Copy out, from the data below, each line in which the word "FeoA" occurs.

Stored dataset items
────────────────────────────────────────

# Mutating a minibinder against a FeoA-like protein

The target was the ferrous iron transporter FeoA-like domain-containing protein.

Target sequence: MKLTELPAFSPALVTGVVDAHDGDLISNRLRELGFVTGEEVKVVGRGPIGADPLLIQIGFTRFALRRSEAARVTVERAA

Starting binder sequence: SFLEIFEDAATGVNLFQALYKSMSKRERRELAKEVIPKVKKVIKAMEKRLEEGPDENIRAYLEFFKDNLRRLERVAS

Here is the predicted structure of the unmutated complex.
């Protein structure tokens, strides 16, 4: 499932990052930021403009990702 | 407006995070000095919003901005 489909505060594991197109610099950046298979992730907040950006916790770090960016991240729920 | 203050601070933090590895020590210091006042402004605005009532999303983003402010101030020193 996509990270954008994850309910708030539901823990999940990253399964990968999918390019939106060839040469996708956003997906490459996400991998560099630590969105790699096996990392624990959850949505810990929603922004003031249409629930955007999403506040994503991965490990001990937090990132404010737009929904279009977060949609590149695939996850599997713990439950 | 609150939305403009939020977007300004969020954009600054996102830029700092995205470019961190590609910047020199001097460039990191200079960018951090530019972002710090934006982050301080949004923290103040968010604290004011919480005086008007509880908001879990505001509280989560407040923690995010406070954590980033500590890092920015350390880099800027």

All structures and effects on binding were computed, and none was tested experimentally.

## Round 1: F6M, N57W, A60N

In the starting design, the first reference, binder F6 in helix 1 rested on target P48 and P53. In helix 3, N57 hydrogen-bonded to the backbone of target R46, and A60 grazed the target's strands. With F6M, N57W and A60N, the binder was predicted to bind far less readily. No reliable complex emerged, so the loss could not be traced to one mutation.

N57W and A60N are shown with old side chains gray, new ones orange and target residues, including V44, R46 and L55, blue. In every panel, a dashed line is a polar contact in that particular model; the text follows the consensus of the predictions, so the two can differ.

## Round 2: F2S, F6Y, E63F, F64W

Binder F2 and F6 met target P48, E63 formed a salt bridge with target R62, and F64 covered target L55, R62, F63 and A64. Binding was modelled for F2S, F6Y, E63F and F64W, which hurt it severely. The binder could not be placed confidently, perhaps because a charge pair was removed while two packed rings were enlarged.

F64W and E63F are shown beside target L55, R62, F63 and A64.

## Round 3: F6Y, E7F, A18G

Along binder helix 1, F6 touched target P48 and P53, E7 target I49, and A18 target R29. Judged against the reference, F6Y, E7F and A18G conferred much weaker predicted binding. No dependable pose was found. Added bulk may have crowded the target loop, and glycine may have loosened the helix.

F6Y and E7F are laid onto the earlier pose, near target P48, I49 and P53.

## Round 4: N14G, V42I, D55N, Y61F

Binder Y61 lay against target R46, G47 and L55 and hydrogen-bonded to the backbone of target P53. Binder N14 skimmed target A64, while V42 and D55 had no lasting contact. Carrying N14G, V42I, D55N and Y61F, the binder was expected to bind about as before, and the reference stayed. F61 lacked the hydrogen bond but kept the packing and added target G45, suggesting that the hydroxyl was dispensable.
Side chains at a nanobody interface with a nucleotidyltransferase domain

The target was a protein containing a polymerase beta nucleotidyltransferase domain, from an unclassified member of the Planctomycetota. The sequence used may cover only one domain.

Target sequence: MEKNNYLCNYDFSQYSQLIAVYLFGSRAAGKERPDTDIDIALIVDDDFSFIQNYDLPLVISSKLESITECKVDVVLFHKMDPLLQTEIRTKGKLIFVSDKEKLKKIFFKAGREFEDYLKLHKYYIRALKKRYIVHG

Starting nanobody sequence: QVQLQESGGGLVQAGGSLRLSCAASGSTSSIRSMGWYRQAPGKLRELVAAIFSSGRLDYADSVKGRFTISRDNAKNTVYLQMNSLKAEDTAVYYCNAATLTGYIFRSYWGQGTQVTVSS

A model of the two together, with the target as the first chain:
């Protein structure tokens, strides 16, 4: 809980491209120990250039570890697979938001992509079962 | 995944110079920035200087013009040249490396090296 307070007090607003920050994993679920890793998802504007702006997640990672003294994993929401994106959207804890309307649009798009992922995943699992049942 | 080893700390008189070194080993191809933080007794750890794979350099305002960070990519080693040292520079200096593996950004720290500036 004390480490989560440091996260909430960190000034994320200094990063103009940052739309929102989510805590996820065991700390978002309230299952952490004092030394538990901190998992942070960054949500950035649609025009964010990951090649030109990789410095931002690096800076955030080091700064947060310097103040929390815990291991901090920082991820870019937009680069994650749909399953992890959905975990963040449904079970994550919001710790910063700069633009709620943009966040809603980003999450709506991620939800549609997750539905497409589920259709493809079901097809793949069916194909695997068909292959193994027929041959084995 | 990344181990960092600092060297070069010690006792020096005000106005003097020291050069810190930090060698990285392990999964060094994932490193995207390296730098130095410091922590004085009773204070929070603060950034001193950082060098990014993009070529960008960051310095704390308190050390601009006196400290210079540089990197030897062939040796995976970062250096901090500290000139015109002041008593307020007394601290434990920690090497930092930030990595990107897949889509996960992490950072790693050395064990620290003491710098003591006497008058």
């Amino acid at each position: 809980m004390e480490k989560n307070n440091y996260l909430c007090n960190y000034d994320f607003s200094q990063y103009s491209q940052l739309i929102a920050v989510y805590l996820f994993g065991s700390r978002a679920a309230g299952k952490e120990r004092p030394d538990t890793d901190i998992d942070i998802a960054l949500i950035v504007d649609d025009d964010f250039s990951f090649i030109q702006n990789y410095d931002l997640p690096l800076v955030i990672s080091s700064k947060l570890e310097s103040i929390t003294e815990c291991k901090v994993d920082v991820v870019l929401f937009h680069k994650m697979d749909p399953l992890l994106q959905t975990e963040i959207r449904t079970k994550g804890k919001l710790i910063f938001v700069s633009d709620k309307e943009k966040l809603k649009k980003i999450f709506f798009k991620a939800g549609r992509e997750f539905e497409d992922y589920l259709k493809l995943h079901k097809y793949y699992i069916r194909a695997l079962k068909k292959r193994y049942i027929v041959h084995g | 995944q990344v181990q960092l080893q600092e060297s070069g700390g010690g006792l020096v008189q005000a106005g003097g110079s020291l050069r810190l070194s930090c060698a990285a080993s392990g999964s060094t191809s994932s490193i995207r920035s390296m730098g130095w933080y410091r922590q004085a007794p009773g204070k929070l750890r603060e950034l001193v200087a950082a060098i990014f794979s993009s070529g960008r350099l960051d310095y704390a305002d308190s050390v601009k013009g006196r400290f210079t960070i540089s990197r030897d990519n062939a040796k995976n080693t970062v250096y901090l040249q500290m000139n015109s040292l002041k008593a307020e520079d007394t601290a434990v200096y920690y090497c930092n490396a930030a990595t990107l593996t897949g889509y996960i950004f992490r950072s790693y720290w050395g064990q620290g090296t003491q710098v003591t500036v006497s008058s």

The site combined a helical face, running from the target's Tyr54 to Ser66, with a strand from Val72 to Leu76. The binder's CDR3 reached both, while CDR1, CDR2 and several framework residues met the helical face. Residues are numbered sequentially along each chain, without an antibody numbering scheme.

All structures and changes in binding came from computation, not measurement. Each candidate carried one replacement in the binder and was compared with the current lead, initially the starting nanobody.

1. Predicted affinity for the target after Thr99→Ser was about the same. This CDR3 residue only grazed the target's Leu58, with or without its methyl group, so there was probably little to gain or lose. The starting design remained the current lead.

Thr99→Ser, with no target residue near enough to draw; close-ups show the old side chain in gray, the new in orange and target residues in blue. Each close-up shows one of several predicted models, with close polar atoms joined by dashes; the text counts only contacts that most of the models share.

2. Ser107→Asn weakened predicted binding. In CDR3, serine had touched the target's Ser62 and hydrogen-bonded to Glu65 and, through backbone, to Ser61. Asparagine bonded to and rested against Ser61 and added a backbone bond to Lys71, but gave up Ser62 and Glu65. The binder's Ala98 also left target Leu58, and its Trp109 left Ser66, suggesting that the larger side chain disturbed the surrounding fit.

────────────────────────────────────────

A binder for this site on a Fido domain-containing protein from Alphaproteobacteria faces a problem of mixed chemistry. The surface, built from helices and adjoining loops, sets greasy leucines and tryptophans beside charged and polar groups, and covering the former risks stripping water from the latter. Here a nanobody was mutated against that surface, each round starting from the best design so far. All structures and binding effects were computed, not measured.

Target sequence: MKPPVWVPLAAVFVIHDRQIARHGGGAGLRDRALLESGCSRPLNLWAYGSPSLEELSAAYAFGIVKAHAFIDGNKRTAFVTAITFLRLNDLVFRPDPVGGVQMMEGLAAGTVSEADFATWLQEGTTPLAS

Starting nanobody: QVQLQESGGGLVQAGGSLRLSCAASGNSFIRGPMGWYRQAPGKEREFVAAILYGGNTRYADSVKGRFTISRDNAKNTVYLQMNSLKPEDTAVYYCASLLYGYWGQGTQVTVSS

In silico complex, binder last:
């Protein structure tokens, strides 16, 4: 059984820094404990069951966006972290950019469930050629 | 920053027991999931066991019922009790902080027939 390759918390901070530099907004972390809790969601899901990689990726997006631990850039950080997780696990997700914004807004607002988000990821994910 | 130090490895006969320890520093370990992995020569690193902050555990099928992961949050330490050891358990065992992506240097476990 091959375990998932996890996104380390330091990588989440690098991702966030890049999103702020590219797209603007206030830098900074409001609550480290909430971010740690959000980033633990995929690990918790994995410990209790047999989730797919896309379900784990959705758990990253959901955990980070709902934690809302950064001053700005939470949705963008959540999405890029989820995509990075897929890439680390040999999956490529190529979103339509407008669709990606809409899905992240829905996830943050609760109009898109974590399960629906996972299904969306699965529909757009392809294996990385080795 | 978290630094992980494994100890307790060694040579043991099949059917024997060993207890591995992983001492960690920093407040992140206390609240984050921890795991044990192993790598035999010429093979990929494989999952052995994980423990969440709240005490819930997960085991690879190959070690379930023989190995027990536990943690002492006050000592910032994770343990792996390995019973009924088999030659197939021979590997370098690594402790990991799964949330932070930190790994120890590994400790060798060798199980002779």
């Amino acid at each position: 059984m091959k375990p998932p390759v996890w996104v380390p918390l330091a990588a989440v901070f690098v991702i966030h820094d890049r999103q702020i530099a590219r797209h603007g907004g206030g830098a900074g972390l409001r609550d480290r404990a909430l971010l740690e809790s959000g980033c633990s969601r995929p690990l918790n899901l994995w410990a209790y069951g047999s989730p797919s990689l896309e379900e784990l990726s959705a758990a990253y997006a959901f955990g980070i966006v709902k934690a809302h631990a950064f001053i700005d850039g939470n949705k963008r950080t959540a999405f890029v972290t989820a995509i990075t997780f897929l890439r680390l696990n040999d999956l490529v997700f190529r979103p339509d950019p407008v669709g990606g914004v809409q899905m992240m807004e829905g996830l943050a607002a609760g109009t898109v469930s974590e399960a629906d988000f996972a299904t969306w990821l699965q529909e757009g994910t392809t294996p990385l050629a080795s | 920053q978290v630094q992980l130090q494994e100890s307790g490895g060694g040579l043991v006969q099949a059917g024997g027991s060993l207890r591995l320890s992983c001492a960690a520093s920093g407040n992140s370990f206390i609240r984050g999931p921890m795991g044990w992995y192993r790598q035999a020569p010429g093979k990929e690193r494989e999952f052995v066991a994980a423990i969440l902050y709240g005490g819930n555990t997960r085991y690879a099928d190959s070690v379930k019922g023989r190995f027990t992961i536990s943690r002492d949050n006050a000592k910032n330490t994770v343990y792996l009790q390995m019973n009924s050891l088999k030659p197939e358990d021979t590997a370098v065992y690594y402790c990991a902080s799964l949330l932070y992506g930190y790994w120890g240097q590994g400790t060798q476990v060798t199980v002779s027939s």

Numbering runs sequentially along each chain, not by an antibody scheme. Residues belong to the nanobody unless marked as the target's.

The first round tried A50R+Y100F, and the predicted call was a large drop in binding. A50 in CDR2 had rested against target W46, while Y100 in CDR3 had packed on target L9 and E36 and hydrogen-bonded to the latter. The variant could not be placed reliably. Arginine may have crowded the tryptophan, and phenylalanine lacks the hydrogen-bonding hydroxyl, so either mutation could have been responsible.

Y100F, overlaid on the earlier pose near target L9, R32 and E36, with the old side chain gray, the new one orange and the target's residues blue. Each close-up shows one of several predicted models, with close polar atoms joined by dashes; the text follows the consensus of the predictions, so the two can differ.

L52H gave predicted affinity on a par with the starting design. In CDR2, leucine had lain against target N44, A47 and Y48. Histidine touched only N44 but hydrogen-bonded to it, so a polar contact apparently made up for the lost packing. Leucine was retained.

────────────────────────────────────────

**Task result:**
# Mutating a minibinder against a FeoA-like protein
The target was the ferrous iron transporter FeoA-like domain-containing protein.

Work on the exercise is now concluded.